Ob wir es realisieren oder nicht, wir sind alle Schöpfer

Mary Taylor ist eine Bildhauerin, die weit hinter der Straße in einem Blockhaus lebt, versteckt von Bäumen und hohen Gräsern, umgeben von der Natur, die sie in ihrer Arbeit liebt und feiert. Neben ihrem Haus befindet sich eine große Atelier-Büro-Werkstatt. Sie begrüßt ihre Besucher herzlich und spricht über jede Skulptur mit einer enthusiastischen Ruhe, die von einer Zentriertheit zeugt, die greifbar ist.

Filly

Stutfohlen

Aus der Ferne wirken ihre Skulpturen – ein Waschbär, ein Adler im Flug, Singvögel und mehr – wie in Bronze gegossen. Bei näherer Betrachtung entdeckt man jedoch, dass sie aus Tausenden von zierlichen Metallstücken bestehen, die jeder Skulptur eine Weichheit verleihen, die Sie dazu anspornt, sie zu berühren.

Wir drängen uns in ihre kleine, bescheidene, überladene Werkstatt. Auf dem Tisch ist ein Metallrahmen einer Eule.
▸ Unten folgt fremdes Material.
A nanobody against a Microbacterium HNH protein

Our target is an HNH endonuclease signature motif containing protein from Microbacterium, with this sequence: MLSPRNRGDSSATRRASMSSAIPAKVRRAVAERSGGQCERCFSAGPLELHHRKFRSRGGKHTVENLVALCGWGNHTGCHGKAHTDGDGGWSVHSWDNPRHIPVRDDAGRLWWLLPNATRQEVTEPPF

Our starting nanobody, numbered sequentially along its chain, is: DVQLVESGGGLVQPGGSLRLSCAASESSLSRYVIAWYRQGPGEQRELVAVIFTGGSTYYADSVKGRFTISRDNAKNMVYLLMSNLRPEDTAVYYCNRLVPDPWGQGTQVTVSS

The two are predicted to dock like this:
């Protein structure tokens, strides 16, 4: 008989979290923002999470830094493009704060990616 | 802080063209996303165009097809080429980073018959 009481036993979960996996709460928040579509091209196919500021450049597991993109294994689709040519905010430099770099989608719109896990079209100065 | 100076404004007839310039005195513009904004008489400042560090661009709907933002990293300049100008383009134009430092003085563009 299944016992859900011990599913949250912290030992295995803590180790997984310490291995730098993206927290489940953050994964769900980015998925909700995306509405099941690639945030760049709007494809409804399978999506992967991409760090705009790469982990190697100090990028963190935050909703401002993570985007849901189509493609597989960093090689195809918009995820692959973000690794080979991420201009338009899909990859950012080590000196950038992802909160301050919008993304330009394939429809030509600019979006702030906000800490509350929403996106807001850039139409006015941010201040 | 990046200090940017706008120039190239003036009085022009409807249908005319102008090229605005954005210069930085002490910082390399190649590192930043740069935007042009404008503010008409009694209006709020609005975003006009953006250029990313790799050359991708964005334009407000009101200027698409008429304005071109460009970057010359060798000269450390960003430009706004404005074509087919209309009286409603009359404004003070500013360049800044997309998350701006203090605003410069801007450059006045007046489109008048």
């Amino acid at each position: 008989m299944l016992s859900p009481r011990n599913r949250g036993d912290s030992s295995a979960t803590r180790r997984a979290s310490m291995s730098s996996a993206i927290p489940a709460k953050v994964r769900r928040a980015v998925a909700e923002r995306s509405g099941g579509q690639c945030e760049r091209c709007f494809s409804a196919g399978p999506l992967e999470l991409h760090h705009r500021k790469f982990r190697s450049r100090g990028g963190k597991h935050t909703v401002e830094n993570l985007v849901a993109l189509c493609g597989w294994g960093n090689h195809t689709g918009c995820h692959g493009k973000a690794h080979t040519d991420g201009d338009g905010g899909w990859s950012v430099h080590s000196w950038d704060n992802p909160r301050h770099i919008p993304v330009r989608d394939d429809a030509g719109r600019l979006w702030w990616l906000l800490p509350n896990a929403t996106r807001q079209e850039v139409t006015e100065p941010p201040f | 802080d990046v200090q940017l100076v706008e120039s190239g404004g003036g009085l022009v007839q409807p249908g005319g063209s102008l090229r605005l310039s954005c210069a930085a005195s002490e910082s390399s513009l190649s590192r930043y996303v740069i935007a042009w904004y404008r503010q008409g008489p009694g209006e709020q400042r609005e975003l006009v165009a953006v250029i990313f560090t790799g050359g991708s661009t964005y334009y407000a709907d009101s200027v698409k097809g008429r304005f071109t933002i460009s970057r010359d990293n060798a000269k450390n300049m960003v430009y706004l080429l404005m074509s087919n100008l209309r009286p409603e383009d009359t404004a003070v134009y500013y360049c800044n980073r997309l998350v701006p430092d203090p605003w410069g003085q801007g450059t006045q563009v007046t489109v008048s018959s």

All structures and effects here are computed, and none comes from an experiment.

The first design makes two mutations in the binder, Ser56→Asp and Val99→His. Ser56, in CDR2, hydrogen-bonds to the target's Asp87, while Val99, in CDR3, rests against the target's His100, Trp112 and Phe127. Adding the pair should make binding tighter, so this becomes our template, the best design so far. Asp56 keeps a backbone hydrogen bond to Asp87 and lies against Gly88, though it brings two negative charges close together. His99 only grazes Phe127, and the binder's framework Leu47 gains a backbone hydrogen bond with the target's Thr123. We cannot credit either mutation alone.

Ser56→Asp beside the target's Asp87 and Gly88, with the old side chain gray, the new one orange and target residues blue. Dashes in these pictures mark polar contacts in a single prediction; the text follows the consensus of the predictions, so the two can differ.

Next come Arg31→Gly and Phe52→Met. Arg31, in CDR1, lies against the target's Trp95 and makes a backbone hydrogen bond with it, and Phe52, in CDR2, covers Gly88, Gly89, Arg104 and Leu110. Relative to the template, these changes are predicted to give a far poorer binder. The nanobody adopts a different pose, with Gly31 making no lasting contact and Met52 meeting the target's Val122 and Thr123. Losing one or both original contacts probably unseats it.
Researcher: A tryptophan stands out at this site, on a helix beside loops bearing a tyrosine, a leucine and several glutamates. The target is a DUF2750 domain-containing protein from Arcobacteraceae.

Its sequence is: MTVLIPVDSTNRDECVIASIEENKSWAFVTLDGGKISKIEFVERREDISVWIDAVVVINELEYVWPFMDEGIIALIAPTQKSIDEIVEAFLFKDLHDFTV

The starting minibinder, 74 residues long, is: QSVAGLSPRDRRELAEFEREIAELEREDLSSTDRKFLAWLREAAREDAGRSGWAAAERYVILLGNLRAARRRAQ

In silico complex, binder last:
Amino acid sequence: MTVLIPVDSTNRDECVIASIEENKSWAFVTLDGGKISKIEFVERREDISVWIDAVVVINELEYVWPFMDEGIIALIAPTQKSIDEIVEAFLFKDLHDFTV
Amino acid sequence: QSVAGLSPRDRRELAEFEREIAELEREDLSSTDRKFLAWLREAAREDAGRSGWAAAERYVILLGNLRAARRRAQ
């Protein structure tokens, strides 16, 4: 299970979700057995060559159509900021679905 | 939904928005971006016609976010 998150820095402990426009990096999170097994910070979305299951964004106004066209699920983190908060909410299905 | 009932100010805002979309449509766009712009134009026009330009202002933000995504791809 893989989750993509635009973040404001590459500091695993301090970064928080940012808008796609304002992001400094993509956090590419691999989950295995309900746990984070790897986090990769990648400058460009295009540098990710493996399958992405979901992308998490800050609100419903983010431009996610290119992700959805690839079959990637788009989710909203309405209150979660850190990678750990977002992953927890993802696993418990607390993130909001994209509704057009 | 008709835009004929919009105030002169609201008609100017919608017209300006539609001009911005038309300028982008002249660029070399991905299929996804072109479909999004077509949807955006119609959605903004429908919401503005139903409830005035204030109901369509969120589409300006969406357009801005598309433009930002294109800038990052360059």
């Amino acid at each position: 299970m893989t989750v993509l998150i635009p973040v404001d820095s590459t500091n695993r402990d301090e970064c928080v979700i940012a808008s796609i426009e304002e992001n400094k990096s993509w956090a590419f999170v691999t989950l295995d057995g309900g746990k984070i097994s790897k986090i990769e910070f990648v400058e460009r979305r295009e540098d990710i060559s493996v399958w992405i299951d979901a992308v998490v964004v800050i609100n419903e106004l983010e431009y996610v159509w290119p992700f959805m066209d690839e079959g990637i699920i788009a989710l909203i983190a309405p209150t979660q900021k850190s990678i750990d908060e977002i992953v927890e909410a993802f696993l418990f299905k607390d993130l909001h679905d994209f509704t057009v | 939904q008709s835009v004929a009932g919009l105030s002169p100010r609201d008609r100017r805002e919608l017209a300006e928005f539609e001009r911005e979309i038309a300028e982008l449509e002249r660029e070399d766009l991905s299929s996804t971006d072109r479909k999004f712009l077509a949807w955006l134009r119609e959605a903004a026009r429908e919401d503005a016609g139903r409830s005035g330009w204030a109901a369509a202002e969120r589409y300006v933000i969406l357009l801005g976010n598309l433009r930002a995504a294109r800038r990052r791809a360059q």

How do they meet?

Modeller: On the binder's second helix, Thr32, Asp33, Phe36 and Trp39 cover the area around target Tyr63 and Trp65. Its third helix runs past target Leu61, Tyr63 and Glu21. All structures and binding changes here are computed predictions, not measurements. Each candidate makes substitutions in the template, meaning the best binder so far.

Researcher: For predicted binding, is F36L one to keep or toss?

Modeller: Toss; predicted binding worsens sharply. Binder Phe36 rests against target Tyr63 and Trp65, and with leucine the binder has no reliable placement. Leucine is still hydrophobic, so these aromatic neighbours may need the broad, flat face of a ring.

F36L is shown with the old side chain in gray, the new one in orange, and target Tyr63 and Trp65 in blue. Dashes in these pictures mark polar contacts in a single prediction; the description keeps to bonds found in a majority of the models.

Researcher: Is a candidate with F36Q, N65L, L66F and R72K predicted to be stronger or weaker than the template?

Daneben sind lange dünne Stäbe aus Stahl, die sie in kleine Stücke schneiden wird, einen Zoll lang oder mehr, manchmal weniger. Sie wird dann jedes Stück auf den Rahmen, von hinten nach vorne, schweißen und den richtigen Winkel der Federn sicherstellen. Ich frage, wie lange es dauerte, bis der Waschbär im Studio fertig war. "Vier Monate", antwortet sie.

Heute zeigt sie ein lebensgroßes Stutfohlen, das bald in der Memorial Art Gallery installiert wird. Sie erzählt davon, wie sie sich von einem jungen Stutfohlen inspirieren ließ, das auf einem Feld in der Nähe spielte. Sie lächelt und sagt uns allen, dass wir genau hinsehen sollen. Sie öffnet das große Garagentor, um das Licht hereinzulassen, und das Stutfohlen scheint von innen heraus zu leuchten wie ein brennender Busch.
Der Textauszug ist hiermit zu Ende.